** Problem details **
Extract every line below that contains the word "Modeller".

** Data to use **
####################

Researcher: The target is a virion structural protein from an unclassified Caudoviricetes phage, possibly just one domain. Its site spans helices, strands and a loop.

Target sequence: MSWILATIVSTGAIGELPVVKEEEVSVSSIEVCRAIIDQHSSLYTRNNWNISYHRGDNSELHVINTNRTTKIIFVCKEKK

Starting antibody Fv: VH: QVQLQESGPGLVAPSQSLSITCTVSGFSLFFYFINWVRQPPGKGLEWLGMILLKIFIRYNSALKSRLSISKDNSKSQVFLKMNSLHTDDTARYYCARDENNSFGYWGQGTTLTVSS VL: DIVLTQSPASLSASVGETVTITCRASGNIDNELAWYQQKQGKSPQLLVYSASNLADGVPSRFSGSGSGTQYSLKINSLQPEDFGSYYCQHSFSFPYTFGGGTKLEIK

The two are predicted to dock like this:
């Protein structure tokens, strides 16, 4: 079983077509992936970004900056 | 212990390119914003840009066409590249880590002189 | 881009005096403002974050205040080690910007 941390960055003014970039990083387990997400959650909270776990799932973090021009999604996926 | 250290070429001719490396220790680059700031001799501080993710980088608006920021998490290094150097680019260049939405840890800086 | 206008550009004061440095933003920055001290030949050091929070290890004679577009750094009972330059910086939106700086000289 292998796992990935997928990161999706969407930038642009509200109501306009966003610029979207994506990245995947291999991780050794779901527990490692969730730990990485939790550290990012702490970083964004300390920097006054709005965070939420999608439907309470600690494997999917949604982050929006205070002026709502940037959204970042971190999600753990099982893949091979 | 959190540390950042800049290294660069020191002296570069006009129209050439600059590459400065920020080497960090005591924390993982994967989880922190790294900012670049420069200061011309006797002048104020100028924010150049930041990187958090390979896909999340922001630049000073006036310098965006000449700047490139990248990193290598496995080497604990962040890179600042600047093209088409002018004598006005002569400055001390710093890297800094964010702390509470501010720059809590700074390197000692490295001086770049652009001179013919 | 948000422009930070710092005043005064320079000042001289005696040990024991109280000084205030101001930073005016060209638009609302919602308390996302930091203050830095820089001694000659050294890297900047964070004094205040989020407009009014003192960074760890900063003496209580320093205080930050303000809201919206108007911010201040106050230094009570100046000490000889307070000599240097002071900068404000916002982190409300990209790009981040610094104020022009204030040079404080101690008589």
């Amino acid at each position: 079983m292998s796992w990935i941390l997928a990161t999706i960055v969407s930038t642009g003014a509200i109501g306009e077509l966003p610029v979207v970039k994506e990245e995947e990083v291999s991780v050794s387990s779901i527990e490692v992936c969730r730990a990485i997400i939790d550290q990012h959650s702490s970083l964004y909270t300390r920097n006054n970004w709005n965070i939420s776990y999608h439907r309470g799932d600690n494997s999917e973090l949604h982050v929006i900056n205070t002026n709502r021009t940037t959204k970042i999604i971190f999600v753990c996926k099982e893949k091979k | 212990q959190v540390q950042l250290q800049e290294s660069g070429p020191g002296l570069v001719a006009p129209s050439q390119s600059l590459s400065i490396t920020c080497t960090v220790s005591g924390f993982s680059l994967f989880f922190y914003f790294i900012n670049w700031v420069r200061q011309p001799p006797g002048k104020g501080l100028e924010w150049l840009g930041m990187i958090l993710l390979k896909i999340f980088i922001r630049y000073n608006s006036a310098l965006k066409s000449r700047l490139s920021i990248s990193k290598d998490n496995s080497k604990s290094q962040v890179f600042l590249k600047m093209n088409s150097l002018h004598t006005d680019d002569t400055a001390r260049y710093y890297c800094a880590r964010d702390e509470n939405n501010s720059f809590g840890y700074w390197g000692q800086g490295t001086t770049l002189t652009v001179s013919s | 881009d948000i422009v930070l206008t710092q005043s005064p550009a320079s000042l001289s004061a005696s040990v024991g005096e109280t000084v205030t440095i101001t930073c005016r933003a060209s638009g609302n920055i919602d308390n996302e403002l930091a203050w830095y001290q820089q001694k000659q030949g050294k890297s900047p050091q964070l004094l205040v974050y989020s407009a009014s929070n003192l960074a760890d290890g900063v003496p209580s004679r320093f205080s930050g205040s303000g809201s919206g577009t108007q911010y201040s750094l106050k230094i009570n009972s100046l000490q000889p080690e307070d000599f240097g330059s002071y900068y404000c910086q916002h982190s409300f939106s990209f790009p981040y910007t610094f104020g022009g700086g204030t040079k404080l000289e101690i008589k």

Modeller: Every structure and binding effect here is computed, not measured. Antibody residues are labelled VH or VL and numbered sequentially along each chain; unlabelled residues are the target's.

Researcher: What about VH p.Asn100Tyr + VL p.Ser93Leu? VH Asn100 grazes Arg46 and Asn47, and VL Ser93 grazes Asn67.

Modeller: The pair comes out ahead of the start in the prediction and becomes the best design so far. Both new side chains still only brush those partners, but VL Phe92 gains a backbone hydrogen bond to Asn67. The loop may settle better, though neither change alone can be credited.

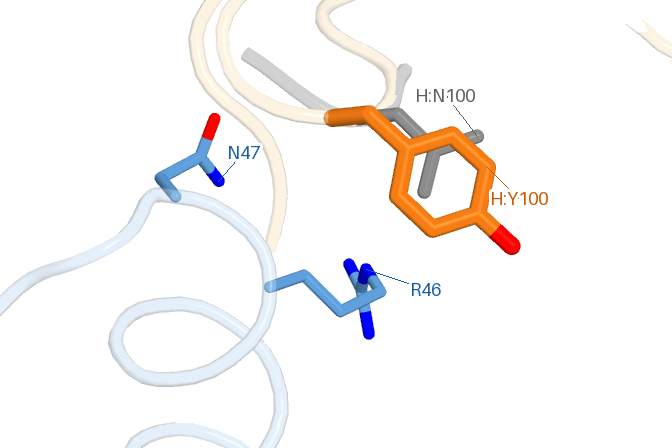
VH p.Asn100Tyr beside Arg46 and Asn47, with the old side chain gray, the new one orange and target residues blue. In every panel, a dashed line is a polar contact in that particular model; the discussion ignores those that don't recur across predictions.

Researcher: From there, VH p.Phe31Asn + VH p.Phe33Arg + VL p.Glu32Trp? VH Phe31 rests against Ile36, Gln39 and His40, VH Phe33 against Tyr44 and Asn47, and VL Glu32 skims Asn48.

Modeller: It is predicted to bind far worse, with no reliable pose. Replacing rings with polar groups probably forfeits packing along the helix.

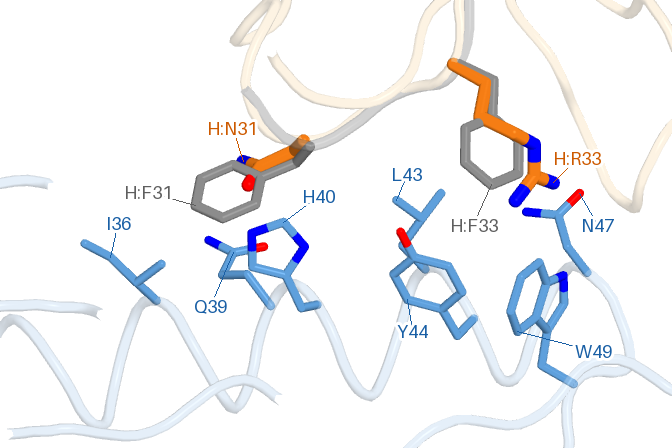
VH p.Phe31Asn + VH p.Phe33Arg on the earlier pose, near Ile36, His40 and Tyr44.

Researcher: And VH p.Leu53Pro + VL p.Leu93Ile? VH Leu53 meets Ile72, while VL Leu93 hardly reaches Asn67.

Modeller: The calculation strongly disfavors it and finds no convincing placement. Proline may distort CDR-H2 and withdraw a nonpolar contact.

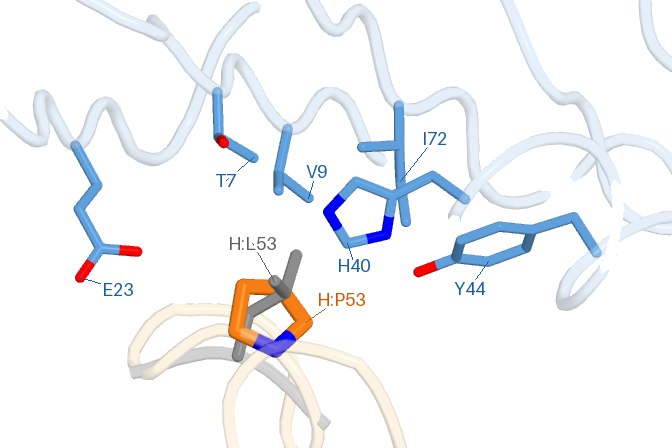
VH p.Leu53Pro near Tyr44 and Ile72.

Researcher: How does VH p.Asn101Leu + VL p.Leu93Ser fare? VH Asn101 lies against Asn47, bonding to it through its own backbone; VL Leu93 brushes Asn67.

####################

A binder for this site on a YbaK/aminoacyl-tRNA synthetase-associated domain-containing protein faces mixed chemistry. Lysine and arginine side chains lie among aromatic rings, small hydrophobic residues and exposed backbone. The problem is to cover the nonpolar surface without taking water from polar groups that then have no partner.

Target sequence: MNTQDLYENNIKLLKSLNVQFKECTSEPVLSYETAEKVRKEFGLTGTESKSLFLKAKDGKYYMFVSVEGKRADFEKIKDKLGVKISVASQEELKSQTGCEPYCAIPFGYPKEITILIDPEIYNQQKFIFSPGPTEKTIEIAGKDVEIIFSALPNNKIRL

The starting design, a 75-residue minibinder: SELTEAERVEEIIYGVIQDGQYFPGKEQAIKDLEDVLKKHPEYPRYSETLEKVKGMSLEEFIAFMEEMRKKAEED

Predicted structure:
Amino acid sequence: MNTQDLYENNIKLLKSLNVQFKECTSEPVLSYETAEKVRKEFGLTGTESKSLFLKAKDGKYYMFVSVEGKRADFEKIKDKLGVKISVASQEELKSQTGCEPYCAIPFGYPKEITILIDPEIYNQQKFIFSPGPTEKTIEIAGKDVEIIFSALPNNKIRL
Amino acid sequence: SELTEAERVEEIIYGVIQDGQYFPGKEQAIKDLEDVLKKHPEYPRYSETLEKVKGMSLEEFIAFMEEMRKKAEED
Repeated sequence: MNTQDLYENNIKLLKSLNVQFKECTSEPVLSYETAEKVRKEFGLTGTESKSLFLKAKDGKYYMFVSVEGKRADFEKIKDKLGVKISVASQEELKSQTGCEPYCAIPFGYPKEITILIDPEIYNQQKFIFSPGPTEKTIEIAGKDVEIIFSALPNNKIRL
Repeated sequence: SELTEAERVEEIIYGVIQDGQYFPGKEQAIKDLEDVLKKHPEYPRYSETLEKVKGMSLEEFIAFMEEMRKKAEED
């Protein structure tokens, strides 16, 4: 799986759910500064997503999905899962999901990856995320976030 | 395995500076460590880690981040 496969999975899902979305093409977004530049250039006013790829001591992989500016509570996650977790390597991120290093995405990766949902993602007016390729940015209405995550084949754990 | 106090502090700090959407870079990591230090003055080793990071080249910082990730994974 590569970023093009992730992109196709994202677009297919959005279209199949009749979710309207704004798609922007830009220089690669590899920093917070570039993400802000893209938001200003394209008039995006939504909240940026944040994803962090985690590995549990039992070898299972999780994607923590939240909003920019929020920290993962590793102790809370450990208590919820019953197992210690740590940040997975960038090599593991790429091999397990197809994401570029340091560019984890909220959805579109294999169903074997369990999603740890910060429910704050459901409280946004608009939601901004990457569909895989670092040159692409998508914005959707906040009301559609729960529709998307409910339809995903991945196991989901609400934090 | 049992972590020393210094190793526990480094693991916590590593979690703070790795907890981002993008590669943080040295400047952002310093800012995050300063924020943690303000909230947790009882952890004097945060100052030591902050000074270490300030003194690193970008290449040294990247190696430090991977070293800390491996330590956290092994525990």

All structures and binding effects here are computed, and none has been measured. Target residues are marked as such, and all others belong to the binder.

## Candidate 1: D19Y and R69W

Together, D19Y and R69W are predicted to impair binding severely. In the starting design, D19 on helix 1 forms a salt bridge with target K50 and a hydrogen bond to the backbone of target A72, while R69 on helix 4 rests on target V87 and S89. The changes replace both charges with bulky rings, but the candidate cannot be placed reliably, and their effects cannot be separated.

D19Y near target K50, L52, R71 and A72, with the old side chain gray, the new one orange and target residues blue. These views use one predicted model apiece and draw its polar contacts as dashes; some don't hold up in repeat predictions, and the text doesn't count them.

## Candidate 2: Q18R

####################

** Reply **
Modeller: Every structure and binding effect here is computed, not measured. Antibody residues are labelled VH or VL and numbered sequentially along each chain; unlabelled residues are the target's.
Modeller: The pair comes out ahead of the start in the prediction and becomes the best design so far. Both new side chains still only brush those partners, but VL Phe92 gains a backbone hydrogen bond to Asn67. The loop may settle better, though neither change alone can be credited.
Modeller: It is predicted to bind far worse, with no reliable pose. Replacing rings with polar groups probably forfeits packing along the helix.
Modeller: The calculation strongly disfavors it and finds no convincing placement. Proline may distort CDR-H2 and withdraw a nonpolar contact.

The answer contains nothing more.